==== GIVEN RECORDS

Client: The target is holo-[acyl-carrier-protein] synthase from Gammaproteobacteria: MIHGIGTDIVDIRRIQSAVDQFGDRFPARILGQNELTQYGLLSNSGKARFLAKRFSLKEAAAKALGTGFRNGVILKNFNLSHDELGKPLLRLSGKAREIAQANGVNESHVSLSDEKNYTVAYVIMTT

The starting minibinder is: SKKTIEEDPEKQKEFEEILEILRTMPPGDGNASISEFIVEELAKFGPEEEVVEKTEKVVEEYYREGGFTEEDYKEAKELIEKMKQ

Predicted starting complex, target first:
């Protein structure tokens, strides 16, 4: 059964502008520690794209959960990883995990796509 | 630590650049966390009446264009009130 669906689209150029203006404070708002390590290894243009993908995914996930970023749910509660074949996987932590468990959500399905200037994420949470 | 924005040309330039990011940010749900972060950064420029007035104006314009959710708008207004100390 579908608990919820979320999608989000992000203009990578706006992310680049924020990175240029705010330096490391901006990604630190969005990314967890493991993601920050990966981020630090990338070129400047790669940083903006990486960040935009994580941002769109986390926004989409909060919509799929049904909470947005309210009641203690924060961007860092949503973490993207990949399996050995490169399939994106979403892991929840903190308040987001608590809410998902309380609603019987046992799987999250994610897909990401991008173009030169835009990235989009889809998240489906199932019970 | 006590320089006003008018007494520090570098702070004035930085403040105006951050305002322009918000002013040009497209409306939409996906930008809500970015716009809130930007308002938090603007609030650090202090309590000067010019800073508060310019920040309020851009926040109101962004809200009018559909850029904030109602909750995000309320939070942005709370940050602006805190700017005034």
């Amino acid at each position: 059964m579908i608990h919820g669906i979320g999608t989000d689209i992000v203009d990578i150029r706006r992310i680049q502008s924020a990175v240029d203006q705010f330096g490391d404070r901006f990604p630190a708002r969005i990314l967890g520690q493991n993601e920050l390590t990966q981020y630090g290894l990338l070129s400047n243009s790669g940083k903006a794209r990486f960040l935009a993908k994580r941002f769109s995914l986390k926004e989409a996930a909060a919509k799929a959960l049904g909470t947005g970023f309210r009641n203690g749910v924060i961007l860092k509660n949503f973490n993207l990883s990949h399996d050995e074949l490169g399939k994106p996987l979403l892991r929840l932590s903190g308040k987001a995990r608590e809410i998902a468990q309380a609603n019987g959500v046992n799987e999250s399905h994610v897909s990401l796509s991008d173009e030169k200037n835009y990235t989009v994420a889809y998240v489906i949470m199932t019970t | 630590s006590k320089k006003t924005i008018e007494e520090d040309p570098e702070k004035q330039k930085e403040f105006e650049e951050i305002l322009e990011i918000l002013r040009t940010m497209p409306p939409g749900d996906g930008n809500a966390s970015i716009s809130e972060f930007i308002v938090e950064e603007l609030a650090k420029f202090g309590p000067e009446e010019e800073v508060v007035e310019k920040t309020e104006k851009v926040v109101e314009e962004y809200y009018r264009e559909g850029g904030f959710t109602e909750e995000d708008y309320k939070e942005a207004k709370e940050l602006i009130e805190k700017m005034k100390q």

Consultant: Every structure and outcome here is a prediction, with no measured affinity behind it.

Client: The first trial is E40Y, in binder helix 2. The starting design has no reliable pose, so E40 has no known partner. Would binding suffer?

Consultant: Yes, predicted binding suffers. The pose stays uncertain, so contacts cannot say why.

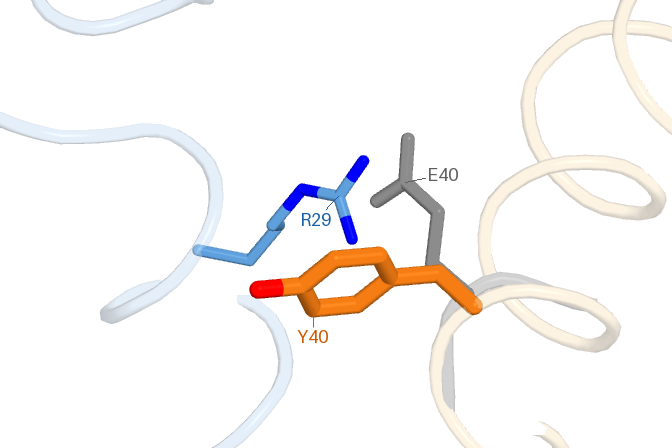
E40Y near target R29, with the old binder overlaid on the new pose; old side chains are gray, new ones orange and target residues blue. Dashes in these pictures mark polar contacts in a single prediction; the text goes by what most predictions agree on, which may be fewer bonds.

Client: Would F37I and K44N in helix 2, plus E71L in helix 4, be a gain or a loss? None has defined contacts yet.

========

# WORK ITEM:
Please restate the entries word for word, with all pictures left out.

# SOLUTION TO THIS TASK:
Client: The target is holo-[acyl-carrier-protein] synthase from Gammaproteobacteria: MIHGIGTDIVDIRRIQSAVDQFGDRFPARILGQNELTQYGLLSNSGKARFLAKRFSLKEAAAKALGTGFRNGVILKNFNLSHDELGKPLLRLSGKAREIAQANGVNESHVSLSDEKNYTVAYVIMTT

The starting minibinder is: SKKTIEEDPEKQKEFEEILEILRTMPPGDGNASISEFIVEELAKFGPEEEVVEKTEKVVEEYYREGGFTEEDYKEAKELIEKMKQ

Predicted starting complex, target first:
């Protein structure tokens, strides 16, 4: 059964502008520690794209959960990883995990796509 | 630590650049966390009446264009009130 669906689209150029203006404070708002390590290894243009993908995914996930970023749910509660074949996987932590468990959500399905200037994420949470 | 924005040309330039990011940010749900972060950064420029007035104006314009959710708008207004100390 579908608990919820979320999608989000992000203009990578706006992310680049924020990175240029705010330096490391901006990604630190969005990314967890493991993601920050990966981020630090990338070129400047790669940083903006990486960040935009994580941002769109986390926004989409909060919509799929049904909470947005309210009641203690924060961007860092949503973490993207990949399996050995490169399939994106979403892991929840903190308040987001608590809410998902309380609603019987046992799987999250994610897909990401991008173009030169835009990235989009889809998240489906199932019970 | 006590320089006003008018007494520090570098702070004035930085403040105006951050305002322009918000002013040009497209409306939409996906930008809500970015716009809130930007308002938090603007609030650090202090309590000067010019800073508060310019920040309020851009926040109101962004809200009018559909850029904030109602909750995000309320939070942005709370940050602006805190700017005034």
């Amino acid at each position: 059964m579908i608990h919820g669906i979320g999608t989000d689209i992000v203009d990578i150029r706006r992310i680049q502008s924020a990175v240029d203006q705010f330096g490391d404070r901006f990604p630190a708002r969005i990314l967890g520690q493991n993601e920050l390590t990966q981020y630090g290894l990338l070129s400047n243009s790669g940083k903006a794209r990486f960040l935009a993908k994580r941002f769109s995914l986390k926004e989409a996930a909060a919509k799929a959960l049904g909470t947005g970023f309210r009641n203690g749910v924060i961007l860092k509660n949503f973490n993207l990883s990949h399996d050995e074949l490169g399939k994106p996987l979403l892991r929840l932590s903190g308040k987001a995990r608590e809410i998902a468990q309380a609603n019987g959500v046992n799987e999250s399905h994610v897909s990401l796509s991008d173009e030169k200037n835009y990235t989009v994420a889809y998240v489906i949470m199932t019970t | 630590s006590k320089k006003t924005i008018e007494e520090d040309p570098e702070k004035q330039k930085e403040f105006e650049e951050i305002l322009e990011i918000l002013r040009t940010m497209p409306p939409g749900d996906g930008n809500a966390s970015i716009s809130e972060f930007i308002v938090e950064e603007l609030a650090k420029f202090g309590p000067e009446e010019e800073v508060v007035e310019k920040t309020e104006k851009v926040v109101e314009e962004y809200y009018r264009e559909g850029g904030f959710t109602e909750e995000d708008y309320k939070e942005a207004k709370e940050l602006i009130e805190k700017m005034k100390q």

Consultant: Every structure and outcome here is a prediction, with no measured affinity behind it.

Client: The first trial is E40Y, in binder helix 2. The starting design has no reliable pose, so E40 has no known partner. Would binding suffer?

Consultant: Yes, predicted binding suffers. The pose stays uncertain, so contacts cannot say why.

E40Y near target R29, with the old binder overlaid on the new pose; old side chains are gray, new ones orange and target residues blue. Dashes in these pictures mark polar contacts in a single prediction; the text goes by what most predictions agree on, which may be fewer bonds.

Client: Would F37I and K44N in helix 2, plus E71L in helix 4, be a gain or a loss? None has defined contacts yet.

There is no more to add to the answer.